### Exercise details
Below are records; count the lines that hold the string "disfavored" and give only the count.

### Exercise inputs
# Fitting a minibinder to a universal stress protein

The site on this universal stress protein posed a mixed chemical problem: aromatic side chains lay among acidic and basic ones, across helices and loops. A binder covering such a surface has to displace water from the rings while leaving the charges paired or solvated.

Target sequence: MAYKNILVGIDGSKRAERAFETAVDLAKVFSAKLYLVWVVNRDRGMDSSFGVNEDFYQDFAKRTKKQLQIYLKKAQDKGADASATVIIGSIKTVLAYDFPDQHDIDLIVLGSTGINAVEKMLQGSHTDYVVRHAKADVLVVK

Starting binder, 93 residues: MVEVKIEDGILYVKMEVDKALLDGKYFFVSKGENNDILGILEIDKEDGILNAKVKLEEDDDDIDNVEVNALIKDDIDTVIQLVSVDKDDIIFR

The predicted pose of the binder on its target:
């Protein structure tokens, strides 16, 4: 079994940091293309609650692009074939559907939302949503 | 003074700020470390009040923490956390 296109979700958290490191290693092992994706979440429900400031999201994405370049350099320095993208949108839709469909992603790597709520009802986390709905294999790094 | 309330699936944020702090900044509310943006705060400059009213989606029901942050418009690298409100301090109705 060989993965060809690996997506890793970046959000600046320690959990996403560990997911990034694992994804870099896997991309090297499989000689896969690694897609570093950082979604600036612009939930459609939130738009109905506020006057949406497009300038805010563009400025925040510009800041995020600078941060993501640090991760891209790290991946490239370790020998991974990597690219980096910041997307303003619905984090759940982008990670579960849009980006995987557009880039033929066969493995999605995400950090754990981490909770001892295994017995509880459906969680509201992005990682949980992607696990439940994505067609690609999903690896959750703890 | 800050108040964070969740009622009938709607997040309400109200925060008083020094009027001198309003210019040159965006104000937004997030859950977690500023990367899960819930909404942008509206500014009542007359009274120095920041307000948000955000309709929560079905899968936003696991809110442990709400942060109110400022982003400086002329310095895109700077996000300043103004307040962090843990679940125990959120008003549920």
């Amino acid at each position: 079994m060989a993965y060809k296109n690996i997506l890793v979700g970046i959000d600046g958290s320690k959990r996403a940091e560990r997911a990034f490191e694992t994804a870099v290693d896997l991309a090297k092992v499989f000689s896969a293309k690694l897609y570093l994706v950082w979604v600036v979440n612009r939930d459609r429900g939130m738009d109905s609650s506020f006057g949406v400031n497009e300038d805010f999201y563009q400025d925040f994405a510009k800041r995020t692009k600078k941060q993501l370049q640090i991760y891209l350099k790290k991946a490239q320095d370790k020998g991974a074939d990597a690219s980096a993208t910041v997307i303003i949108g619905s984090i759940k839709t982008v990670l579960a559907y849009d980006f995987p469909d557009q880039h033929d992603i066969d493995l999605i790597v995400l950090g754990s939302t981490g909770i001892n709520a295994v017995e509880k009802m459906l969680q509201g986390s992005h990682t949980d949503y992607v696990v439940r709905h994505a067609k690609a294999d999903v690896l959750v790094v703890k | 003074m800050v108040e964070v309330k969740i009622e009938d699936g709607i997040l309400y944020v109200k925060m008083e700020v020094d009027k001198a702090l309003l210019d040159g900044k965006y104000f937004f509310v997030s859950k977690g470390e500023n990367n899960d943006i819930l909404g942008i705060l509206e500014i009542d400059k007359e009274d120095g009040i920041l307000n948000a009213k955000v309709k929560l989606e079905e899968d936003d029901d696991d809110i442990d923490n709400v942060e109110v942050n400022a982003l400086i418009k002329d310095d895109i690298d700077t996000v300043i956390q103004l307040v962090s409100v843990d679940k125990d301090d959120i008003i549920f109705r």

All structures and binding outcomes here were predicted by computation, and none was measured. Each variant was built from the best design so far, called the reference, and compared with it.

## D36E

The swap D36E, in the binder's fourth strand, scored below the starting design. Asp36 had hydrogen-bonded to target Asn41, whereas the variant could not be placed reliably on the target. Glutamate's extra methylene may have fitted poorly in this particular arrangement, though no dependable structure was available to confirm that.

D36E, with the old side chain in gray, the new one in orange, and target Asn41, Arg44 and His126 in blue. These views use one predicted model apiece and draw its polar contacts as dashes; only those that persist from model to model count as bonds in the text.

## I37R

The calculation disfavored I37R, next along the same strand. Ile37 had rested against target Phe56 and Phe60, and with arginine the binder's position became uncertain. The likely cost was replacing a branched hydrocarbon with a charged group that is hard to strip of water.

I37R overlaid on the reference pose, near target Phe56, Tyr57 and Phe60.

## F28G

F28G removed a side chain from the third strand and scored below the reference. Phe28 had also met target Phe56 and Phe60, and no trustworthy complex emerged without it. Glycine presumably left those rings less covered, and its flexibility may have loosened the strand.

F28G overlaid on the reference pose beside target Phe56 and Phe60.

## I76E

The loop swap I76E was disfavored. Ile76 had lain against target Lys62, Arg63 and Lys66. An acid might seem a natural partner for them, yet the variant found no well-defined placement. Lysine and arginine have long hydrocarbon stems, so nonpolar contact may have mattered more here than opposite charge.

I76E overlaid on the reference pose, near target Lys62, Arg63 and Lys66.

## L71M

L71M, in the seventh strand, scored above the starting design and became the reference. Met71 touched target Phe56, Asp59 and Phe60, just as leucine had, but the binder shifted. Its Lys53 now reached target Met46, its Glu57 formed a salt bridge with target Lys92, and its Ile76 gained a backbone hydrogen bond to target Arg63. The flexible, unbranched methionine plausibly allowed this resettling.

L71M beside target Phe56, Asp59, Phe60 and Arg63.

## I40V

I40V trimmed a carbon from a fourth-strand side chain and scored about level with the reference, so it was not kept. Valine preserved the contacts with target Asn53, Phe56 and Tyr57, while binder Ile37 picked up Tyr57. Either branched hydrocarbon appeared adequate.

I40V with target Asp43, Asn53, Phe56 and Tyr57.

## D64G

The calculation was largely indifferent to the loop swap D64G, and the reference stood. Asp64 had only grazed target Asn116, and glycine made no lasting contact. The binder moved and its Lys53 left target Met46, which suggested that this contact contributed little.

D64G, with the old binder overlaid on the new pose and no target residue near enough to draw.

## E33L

### Solution for this task
2